**SUPPLIED MATERIAL**

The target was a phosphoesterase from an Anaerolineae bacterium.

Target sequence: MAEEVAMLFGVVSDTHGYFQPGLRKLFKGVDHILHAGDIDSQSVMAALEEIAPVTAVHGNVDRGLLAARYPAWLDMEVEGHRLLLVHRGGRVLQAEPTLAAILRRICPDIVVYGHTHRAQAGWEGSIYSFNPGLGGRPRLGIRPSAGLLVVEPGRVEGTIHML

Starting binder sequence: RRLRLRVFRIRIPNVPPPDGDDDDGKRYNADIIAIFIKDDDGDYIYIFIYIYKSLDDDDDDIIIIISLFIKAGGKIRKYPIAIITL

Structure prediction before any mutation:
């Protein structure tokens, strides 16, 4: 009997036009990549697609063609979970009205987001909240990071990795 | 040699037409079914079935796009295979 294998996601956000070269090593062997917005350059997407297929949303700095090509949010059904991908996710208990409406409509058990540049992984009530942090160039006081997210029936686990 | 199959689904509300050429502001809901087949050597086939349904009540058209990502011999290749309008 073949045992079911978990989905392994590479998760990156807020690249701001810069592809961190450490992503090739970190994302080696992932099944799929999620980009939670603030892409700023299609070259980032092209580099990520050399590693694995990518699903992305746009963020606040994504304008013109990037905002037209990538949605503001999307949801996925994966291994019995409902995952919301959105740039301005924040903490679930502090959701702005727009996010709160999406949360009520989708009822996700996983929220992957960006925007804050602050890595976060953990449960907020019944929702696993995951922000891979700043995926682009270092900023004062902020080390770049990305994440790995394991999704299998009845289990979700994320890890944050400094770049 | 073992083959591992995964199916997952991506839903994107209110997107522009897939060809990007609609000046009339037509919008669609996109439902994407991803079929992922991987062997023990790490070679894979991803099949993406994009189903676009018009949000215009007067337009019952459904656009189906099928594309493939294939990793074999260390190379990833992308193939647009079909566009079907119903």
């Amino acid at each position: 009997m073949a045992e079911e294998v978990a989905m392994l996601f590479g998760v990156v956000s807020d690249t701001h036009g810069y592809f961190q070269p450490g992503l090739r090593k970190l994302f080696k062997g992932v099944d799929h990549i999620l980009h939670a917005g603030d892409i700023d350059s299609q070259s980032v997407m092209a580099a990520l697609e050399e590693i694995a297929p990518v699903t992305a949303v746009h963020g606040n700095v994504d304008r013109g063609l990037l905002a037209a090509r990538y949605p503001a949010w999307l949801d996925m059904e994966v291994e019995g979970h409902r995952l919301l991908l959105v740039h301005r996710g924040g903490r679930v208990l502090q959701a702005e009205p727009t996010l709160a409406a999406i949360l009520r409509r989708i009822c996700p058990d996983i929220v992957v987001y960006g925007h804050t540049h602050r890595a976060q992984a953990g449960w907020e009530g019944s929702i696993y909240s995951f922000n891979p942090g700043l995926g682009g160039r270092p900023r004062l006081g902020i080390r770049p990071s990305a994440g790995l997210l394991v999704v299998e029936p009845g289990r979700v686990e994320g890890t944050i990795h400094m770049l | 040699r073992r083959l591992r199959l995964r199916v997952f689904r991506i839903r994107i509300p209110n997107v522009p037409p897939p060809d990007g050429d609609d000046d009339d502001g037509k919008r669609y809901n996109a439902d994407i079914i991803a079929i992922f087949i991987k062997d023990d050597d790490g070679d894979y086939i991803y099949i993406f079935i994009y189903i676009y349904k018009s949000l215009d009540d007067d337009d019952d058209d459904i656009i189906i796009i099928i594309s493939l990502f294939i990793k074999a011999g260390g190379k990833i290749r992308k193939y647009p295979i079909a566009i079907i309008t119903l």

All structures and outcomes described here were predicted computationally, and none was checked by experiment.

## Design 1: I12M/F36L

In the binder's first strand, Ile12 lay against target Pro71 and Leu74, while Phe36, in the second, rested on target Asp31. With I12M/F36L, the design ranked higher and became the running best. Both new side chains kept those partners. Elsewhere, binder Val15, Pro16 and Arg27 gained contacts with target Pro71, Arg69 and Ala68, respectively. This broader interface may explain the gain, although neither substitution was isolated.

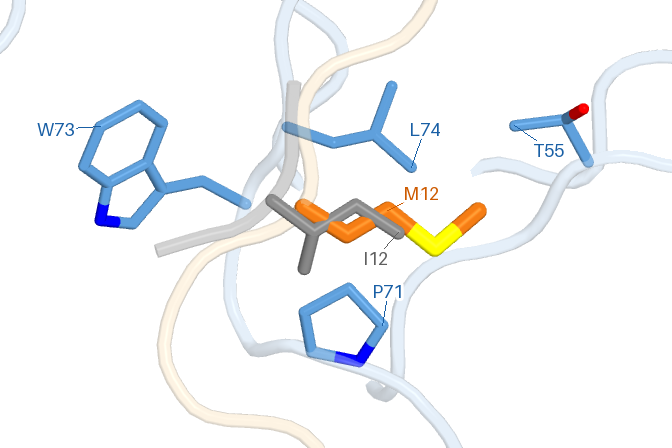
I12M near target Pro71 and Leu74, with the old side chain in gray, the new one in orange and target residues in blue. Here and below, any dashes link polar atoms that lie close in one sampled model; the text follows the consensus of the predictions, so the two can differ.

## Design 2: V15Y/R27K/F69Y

**TASK STATEMENT**
Would you print exactly, and only, the lines of the data above from the line with "## Design 1: I12M/F36L" through the line with "In the binder's", inclusive?

**EXERCISE RESPONSE**
## Design 1: I12M/F36L

In the binder's first strand, Ile12 lay against target Pro71 and Leu74, while Phe36, in the second, rested on target Asp31. With I12M/F36L, the design ranked higher and became the running best. Both new side chains kept those partners. Elsewhere, binder Val15, Pro16 and Arg27 gained contacts with target Pro71, Arg69 and Ala68, respectively. This broader interface may explain the gain, although neither substitution was isolated.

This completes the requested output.